Stored entries:
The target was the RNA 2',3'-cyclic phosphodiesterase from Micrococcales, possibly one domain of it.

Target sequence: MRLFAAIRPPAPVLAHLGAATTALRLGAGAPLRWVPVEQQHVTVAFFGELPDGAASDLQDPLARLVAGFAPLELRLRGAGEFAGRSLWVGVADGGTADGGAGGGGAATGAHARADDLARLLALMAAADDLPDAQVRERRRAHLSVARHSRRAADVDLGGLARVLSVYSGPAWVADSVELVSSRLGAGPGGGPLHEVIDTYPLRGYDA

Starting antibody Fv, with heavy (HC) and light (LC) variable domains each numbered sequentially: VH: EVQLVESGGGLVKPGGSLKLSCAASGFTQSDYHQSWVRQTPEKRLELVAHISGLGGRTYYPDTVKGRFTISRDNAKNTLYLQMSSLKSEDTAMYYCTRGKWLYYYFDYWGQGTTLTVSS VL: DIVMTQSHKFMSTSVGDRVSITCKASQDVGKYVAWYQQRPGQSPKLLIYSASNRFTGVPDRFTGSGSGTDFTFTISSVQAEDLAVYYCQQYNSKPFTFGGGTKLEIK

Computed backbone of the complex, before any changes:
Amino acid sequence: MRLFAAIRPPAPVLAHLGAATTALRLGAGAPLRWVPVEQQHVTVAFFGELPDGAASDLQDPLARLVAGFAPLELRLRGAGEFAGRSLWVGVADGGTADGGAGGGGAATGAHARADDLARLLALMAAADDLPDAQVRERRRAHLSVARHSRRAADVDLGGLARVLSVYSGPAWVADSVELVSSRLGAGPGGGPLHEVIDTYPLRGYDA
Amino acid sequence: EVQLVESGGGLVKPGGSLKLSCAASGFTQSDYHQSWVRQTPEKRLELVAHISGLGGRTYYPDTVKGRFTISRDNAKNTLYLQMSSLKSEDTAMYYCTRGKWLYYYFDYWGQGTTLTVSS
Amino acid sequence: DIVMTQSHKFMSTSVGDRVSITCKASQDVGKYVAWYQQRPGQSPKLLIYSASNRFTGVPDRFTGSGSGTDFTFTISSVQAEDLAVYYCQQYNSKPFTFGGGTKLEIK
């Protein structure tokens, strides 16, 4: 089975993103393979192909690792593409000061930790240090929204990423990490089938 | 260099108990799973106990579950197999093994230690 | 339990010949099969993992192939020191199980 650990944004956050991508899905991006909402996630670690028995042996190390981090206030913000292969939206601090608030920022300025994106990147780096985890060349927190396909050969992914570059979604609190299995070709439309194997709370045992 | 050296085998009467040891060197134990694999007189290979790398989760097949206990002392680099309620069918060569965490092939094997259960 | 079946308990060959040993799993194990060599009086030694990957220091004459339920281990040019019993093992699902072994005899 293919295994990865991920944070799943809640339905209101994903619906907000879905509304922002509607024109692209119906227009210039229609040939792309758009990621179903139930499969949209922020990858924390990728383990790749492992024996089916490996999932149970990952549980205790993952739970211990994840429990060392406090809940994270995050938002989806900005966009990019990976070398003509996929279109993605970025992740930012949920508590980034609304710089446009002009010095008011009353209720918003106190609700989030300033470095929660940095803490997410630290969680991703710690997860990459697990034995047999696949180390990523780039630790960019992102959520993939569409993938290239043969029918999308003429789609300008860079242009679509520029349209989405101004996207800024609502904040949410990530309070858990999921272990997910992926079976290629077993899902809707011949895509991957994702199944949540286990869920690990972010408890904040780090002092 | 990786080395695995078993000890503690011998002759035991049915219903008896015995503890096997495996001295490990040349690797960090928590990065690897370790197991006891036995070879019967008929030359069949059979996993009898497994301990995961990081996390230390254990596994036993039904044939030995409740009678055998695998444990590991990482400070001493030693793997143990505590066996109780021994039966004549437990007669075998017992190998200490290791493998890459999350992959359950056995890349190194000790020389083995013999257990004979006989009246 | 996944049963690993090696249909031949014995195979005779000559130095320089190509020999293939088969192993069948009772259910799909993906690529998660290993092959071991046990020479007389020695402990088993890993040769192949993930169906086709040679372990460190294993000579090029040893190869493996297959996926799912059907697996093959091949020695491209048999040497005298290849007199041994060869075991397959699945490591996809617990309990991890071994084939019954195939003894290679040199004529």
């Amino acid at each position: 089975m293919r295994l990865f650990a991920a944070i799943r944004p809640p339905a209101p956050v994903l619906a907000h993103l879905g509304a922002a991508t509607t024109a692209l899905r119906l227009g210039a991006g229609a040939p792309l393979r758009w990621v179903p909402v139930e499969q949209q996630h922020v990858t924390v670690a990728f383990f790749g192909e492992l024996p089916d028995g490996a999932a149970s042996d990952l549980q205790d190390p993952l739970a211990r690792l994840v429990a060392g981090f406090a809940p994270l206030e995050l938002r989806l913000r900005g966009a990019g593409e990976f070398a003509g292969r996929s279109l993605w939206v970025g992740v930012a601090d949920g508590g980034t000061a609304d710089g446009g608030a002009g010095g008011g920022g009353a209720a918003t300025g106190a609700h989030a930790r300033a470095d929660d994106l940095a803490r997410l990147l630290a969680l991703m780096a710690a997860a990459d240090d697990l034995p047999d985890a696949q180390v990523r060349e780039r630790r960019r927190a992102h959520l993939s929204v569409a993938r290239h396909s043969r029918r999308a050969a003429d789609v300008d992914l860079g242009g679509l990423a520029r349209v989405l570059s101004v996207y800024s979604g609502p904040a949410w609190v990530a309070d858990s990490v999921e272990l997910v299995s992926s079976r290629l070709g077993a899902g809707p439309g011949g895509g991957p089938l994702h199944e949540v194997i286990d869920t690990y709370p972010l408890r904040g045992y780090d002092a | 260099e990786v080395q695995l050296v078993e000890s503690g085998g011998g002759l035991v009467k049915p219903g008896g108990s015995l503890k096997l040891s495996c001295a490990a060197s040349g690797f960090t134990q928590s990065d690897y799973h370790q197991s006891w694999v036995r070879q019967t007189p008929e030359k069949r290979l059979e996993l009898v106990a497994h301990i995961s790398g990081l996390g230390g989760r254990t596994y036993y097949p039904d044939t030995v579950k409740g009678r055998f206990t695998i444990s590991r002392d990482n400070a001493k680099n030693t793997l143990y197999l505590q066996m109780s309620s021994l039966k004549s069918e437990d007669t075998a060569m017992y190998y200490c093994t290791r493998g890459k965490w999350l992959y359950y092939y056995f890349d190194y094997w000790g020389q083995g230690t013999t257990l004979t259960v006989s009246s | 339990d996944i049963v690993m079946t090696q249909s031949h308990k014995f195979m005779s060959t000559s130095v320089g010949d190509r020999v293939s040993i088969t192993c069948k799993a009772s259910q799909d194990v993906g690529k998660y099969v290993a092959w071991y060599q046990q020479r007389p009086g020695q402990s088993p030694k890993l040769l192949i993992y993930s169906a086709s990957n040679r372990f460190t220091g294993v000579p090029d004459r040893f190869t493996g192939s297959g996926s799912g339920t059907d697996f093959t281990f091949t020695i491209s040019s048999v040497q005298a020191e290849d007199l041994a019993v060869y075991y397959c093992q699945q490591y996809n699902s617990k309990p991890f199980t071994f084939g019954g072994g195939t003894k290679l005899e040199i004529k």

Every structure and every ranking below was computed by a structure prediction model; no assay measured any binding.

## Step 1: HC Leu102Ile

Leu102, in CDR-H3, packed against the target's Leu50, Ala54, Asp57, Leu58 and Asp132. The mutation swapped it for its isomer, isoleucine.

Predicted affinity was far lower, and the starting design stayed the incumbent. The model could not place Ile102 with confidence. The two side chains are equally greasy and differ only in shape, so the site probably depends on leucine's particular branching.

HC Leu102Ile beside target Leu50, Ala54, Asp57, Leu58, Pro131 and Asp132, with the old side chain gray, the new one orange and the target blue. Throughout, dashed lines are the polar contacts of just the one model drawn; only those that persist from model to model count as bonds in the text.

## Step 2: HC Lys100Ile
---
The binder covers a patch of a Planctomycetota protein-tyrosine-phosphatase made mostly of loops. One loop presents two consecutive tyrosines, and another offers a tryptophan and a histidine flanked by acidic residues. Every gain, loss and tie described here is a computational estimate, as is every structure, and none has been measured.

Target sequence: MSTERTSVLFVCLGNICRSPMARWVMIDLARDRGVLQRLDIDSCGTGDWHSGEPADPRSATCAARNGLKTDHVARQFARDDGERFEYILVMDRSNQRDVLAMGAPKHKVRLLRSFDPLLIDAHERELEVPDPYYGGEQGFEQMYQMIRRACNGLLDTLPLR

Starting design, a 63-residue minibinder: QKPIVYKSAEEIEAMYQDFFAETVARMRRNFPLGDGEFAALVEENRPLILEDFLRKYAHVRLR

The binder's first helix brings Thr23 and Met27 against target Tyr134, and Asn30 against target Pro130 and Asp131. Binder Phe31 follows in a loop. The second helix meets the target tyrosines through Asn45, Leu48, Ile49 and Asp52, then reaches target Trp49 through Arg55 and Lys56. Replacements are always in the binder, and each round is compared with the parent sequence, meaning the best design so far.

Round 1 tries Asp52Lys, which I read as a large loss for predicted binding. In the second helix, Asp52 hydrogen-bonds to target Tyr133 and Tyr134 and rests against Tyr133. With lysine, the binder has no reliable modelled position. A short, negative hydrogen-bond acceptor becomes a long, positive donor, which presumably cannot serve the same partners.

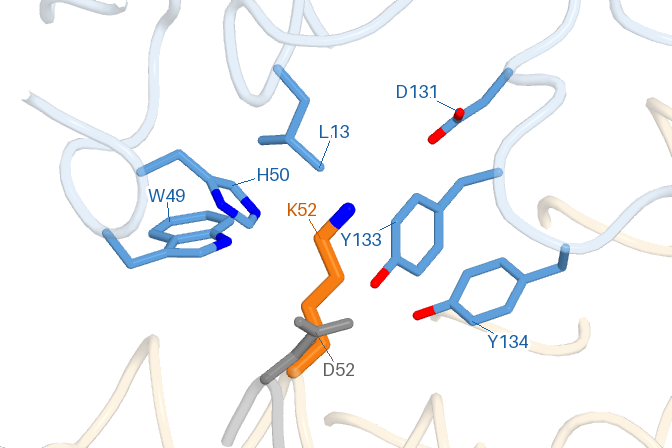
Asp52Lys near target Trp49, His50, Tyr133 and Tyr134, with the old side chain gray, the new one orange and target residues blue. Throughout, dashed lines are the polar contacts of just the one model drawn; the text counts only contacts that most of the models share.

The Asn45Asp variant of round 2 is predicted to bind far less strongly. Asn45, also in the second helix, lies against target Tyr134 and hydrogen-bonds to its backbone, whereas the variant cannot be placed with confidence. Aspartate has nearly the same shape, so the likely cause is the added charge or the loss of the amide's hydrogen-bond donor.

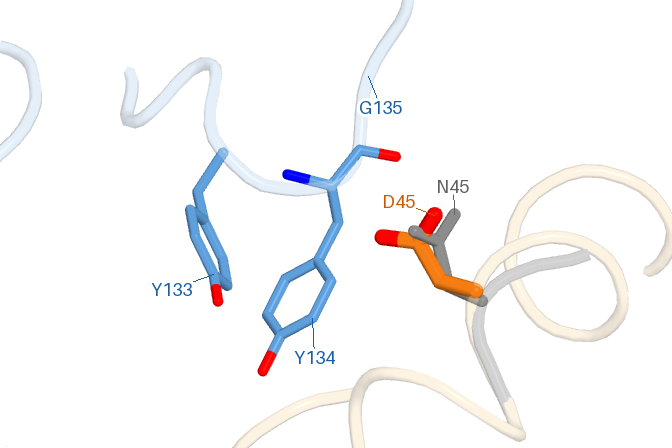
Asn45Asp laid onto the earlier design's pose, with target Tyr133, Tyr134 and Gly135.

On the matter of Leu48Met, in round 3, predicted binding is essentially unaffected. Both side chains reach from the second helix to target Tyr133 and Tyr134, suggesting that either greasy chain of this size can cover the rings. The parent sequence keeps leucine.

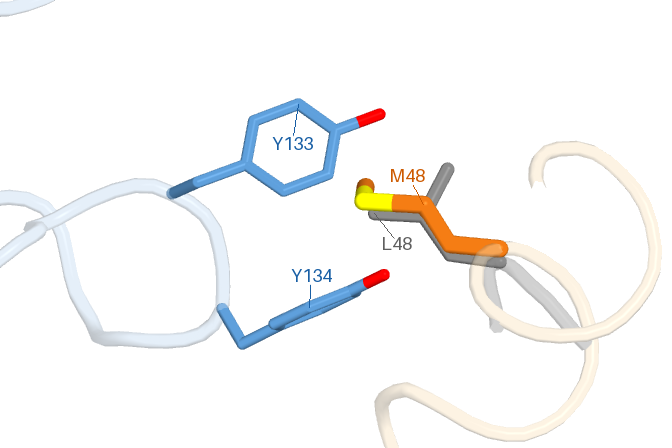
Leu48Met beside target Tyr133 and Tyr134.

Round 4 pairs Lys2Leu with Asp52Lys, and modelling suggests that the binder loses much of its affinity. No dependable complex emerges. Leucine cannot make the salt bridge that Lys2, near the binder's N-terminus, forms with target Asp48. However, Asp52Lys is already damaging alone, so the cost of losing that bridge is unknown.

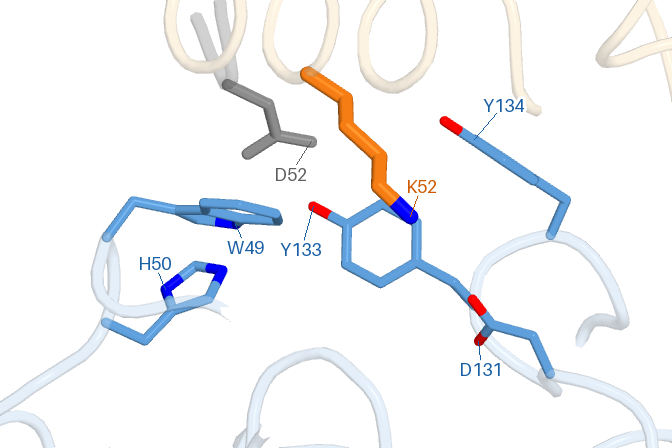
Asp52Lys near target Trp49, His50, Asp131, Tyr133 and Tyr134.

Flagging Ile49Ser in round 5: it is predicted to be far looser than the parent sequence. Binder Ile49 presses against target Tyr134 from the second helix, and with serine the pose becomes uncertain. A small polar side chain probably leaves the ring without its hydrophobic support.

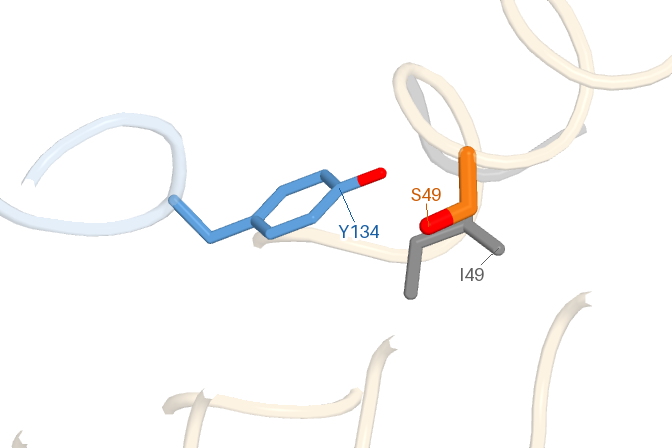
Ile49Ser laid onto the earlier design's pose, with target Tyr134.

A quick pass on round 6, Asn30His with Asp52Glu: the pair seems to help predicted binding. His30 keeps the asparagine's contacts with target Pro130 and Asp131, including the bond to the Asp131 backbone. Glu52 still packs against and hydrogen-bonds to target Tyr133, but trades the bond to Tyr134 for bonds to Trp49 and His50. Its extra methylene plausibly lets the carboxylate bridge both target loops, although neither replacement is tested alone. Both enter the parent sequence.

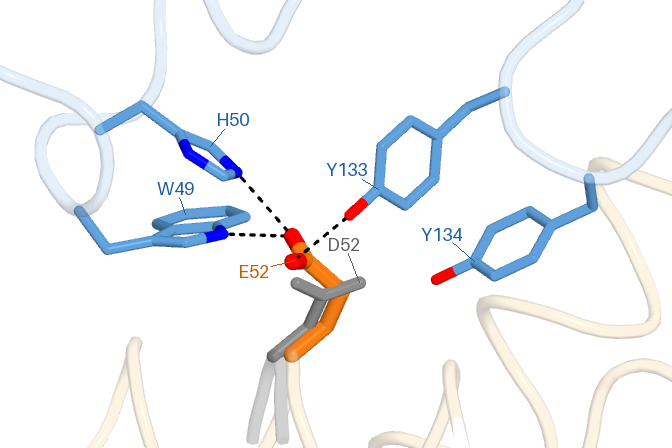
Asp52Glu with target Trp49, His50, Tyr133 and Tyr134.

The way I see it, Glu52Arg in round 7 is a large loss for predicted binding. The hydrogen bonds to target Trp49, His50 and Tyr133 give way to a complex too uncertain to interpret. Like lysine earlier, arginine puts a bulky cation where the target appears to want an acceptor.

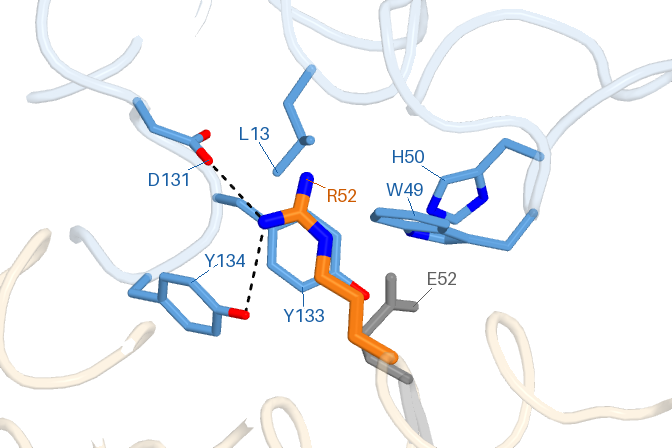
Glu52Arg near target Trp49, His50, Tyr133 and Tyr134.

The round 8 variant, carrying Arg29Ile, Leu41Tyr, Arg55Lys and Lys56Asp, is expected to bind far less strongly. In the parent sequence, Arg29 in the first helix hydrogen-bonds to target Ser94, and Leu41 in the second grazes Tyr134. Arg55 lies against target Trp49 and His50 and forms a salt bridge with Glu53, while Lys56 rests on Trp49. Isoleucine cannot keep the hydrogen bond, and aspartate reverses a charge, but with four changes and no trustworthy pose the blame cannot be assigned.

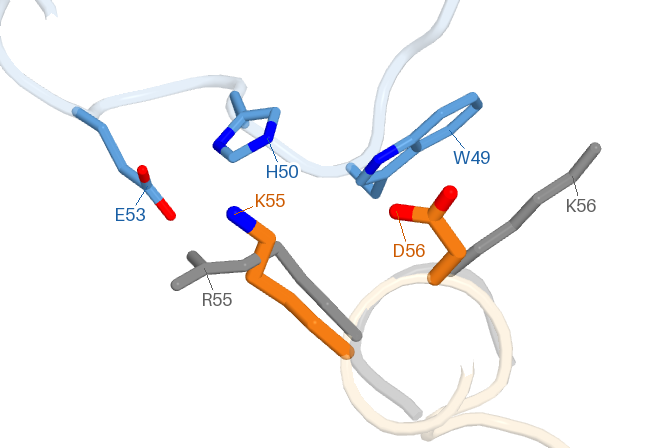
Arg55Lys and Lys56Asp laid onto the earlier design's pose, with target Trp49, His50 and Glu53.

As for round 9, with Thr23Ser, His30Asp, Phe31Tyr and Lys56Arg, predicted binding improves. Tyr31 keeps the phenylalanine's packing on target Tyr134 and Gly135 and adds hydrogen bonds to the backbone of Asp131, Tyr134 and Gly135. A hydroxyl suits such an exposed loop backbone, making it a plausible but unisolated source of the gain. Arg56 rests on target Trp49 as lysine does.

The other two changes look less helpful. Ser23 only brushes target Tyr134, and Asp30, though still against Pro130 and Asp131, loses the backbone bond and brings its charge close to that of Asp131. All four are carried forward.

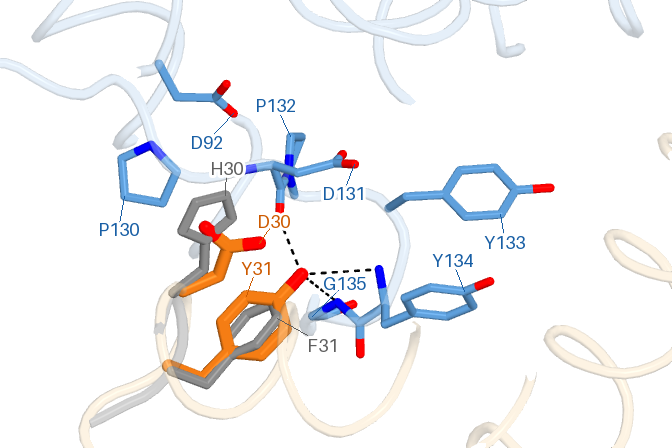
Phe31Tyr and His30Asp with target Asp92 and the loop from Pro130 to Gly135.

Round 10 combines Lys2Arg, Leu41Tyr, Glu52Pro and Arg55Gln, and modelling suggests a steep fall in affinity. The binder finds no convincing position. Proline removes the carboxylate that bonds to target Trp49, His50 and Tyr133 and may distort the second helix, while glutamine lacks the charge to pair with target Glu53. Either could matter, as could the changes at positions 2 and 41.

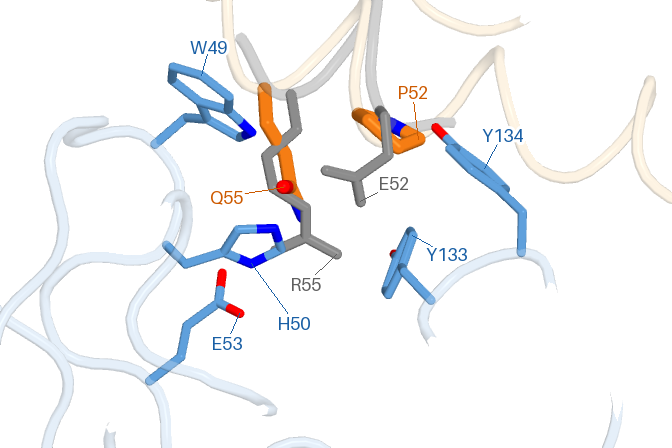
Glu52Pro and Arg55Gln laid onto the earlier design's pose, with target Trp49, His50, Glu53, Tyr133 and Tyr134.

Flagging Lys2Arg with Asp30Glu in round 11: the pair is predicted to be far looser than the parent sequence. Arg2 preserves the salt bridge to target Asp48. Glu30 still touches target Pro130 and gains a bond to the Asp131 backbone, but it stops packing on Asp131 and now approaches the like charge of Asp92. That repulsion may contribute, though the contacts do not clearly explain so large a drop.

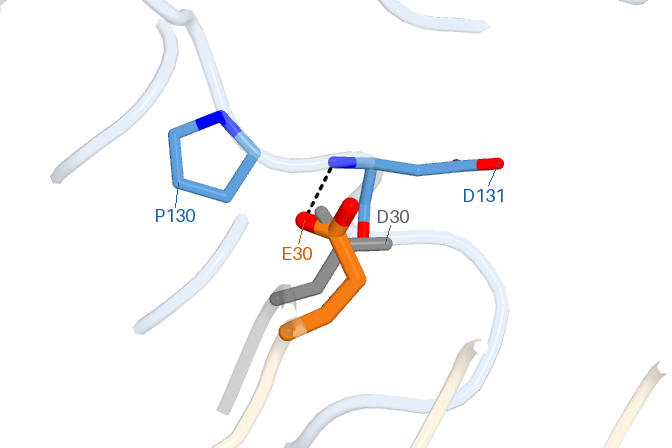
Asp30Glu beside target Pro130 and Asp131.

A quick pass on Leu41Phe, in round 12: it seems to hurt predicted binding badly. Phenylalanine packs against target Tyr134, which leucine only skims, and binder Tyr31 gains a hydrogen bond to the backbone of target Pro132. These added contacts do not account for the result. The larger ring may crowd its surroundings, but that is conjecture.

**Aim of the task**
The answer is each line from the entries above in which the word "chains" occurs.

**Task response**
Predicted affinity was far lower, and the starting design stayed the incumbent. The model could not place Ile102 with confidence. The two side chains are equally greasy and differ only in shape, so the site probably depends on leucine's particular branching.
On the matter of Leu48Met, in round 3, predicted binding is essentially unaffected. Both side chains reach from the second helix to target Tyr133 and Tyr134, suggesting that either greasy chain of this size can cover the rings. The parent sequence keeps leucine.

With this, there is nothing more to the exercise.